No more missed business opportunities from slow turnaround times
The move to a modern data stack completely changed how business teams access data at Nasdaq.
“Before, our sales and executive teams would put a request into the economic research team or the data team. If they were lucky, it would be in a report somewhere or several reports, and maybe they could piece that answer together. Nine times out of 10, that was not true,” shared Michael.
The wait time for these reports could take months.
“By the time business users would receive what they requested, it might not even be relevant anymore. They could have missed a new business opportunity or lost revenue. Data velocity is important,” explained Michael.

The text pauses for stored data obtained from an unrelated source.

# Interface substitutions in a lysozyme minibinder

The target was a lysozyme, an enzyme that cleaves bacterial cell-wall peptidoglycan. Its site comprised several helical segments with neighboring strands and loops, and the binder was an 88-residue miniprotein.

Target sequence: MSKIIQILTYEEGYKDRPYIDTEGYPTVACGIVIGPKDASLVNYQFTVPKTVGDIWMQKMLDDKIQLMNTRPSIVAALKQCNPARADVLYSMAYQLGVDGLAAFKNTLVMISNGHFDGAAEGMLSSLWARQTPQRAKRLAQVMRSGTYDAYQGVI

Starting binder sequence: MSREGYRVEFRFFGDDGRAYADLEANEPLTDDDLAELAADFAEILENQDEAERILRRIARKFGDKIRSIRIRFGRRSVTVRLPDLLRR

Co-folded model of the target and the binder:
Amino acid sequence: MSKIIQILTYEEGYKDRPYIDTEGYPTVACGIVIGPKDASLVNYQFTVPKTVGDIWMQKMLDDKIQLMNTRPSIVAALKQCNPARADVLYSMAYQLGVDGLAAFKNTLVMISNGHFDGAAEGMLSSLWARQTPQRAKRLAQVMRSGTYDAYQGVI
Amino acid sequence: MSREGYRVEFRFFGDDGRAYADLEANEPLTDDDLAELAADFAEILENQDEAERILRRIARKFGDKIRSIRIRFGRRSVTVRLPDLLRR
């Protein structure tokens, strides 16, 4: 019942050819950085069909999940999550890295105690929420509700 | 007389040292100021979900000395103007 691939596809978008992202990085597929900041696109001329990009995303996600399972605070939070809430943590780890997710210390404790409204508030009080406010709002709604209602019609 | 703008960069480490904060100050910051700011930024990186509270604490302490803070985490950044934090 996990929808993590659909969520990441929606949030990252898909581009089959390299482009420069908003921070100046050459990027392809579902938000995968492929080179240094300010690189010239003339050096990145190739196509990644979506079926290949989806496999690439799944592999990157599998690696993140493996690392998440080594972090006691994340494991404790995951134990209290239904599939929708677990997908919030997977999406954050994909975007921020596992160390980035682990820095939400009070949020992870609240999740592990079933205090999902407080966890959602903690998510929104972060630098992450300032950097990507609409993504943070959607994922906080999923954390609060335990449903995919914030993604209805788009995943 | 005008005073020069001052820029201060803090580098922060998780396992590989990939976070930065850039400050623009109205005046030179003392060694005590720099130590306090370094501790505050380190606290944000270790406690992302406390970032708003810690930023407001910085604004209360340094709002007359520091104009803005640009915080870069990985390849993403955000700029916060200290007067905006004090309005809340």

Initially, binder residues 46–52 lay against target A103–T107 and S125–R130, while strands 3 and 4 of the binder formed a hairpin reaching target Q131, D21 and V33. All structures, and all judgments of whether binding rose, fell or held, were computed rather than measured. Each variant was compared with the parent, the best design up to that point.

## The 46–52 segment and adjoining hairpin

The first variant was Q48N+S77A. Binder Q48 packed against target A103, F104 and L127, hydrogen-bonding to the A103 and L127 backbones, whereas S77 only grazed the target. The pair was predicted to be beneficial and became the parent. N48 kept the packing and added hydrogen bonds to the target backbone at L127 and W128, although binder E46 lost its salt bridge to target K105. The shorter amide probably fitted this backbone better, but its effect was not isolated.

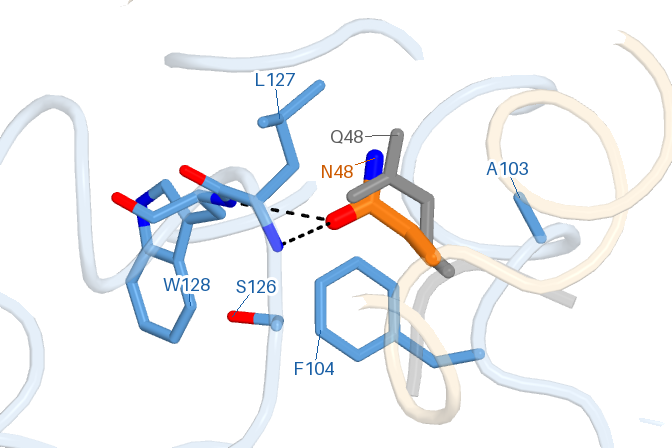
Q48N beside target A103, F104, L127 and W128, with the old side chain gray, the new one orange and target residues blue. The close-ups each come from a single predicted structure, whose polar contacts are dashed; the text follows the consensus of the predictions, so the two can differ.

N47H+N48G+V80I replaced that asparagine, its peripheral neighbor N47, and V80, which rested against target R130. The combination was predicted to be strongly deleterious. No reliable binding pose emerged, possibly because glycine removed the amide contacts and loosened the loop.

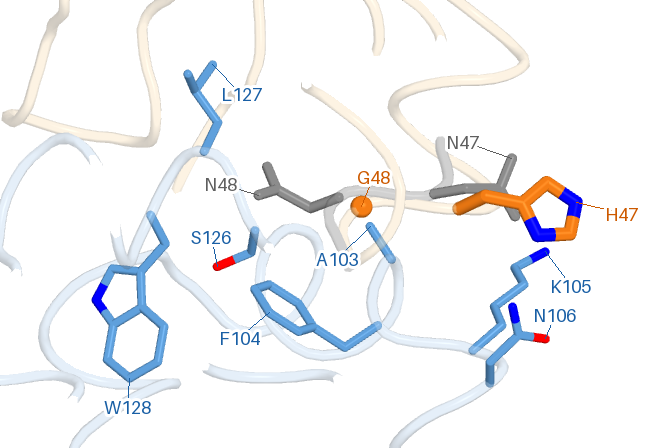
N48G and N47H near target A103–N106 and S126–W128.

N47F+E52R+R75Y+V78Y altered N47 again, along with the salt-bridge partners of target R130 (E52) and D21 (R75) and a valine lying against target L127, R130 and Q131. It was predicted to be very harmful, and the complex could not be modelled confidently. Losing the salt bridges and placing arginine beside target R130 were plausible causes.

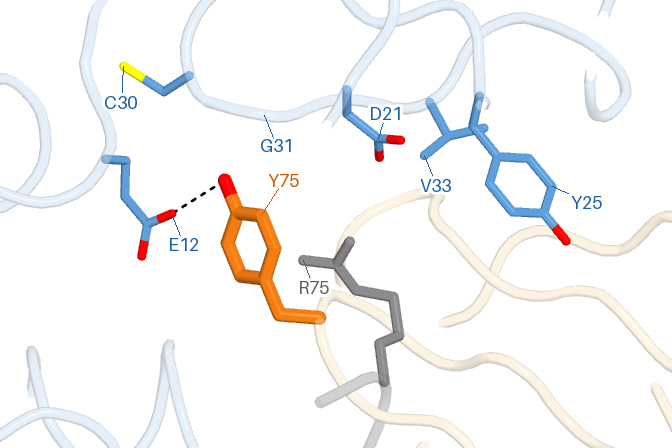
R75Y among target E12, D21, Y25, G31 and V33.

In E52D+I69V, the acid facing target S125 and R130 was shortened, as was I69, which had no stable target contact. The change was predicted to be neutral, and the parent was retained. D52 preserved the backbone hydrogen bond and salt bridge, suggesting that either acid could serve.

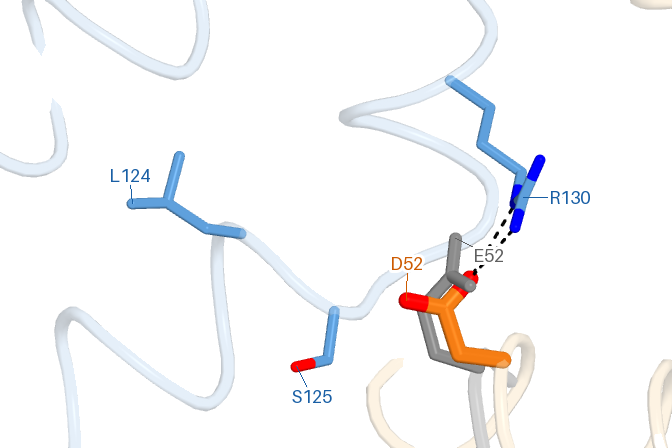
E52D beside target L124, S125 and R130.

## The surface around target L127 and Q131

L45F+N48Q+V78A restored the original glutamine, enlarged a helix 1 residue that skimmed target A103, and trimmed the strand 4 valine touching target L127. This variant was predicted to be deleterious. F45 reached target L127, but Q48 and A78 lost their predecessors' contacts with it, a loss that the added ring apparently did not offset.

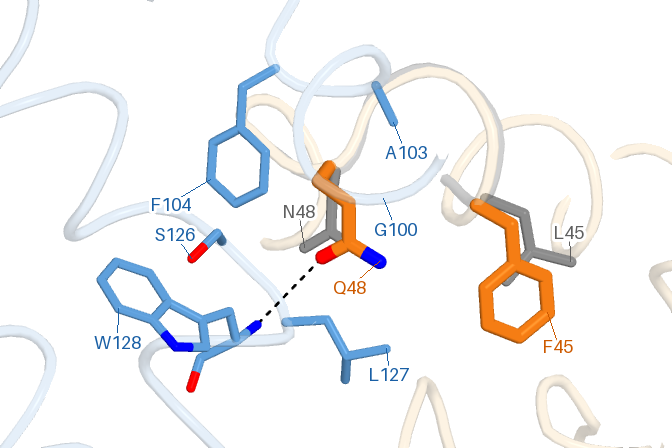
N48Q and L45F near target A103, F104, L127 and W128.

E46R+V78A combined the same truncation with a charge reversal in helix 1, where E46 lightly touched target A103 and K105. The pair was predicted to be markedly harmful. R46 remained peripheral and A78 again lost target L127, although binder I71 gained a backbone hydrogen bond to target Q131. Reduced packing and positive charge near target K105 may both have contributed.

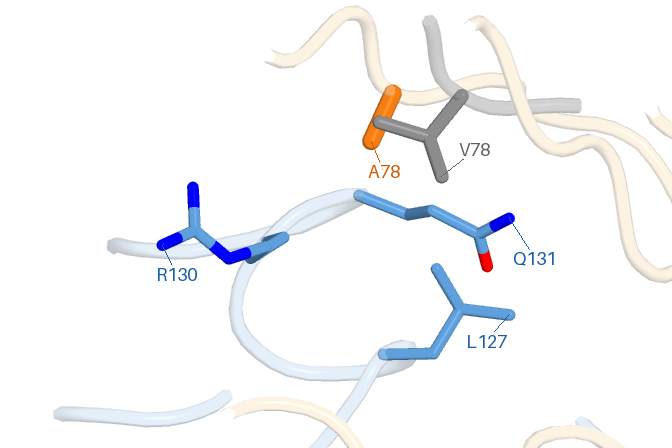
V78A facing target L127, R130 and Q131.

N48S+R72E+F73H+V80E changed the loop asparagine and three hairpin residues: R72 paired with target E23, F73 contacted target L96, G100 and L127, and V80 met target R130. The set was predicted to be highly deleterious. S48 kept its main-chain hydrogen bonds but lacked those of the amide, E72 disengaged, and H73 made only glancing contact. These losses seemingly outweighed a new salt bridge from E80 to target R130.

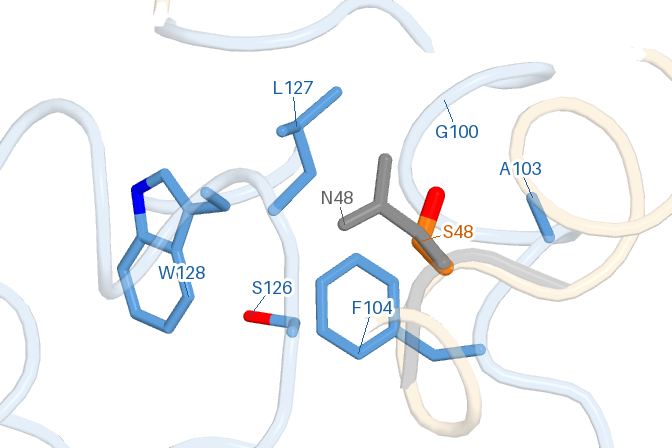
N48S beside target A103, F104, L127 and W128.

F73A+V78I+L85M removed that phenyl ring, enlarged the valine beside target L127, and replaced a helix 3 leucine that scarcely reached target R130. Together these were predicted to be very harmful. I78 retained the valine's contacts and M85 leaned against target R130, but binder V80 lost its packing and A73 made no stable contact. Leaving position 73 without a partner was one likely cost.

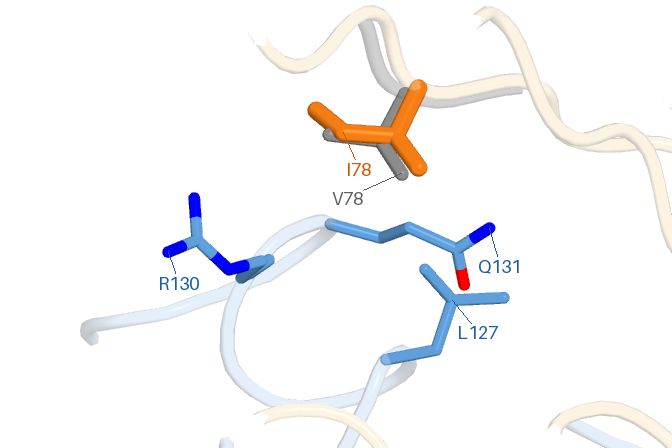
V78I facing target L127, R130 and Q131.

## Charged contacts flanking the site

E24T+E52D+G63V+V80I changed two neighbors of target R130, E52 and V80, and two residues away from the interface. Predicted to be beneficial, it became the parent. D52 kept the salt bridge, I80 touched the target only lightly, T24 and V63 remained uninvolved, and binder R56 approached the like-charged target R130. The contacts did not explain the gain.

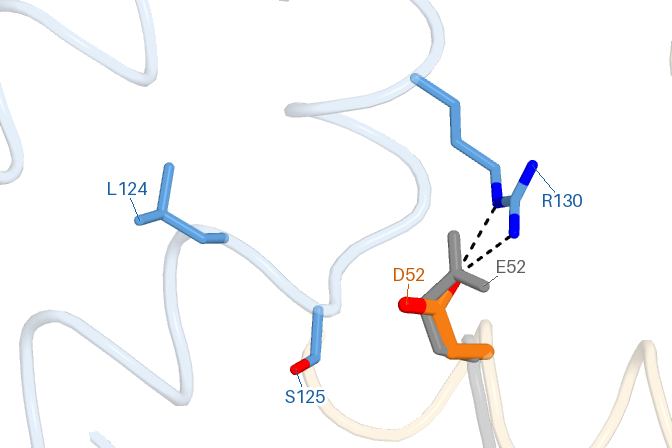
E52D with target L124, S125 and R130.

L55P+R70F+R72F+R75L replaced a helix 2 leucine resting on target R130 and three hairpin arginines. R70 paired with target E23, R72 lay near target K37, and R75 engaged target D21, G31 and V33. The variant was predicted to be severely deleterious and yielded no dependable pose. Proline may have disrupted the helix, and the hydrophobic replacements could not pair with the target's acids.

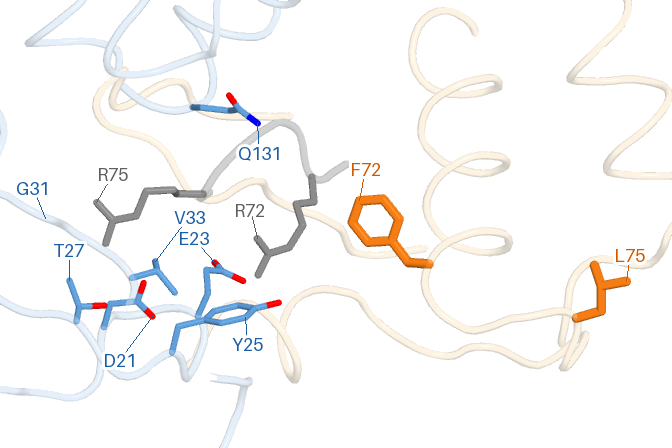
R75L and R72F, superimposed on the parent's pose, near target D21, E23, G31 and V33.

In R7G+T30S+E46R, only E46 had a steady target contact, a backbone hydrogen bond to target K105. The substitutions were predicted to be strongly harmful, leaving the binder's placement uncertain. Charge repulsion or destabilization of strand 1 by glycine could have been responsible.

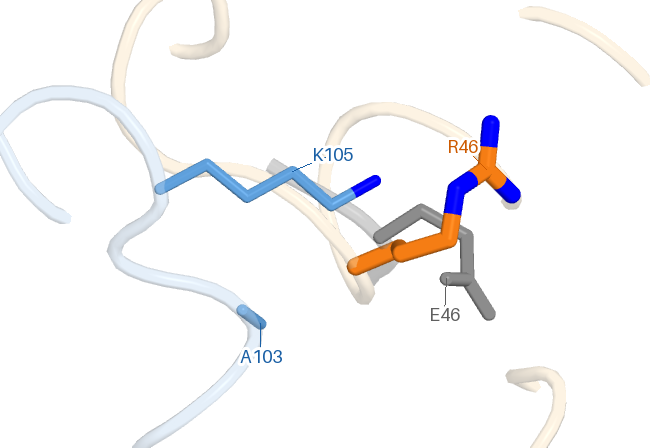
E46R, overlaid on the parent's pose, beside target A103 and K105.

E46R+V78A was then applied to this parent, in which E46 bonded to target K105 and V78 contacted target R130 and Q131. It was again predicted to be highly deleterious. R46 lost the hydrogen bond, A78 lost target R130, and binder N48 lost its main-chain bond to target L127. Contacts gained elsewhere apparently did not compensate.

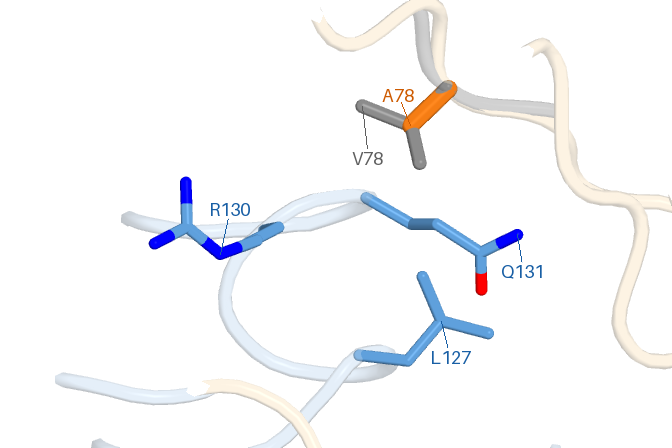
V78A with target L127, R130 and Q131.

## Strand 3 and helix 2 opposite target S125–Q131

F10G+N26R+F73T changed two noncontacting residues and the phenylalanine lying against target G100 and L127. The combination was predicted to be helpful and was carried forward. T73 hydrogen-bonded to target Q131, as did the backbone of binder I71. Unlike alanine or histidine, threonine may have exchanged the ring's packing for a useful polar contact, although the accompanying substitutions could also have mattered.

“In today's world, because we have built a robust set of models and metrics, people can model or view the data themselves.”
What’s next: Building on top of the modern data stack
From the start, Nasdaq’s approach to building a modern data stack was agile. They built piece by piece to isolate successes, mitigate risk, and iterate without a complete infrastructure overhaul every time.
Onboarding new teams and markets
The options business is fully online and reaping the benefits, but there are still other businesses to go. For example, the equities team is next in line to implement dbt.
Currently, Nasdaq is onboarding their economic research team to dbt. They have their own backlog of scripts and models ready to be exposed and repurposed as dbt models.
Nasdaq is also looking at how they can extend their new data stack to international markets, like the Nordics.
Adding new tooling and capabilities
Nasdaq signed new contracts with Atlan and Monte Carlo, and are now working on integrating the tools. Atlan will unlock an improved view of their data lineage, and Monte Carlo will enable a more proactive approach to data pipeline breaks.
Another tool—a reverse ETL—is potentially on the horizon:
“Our work on this is never done. We're always going to constantly evaluate and make sure we're picking the right tools for the right job,” emphasized Michael.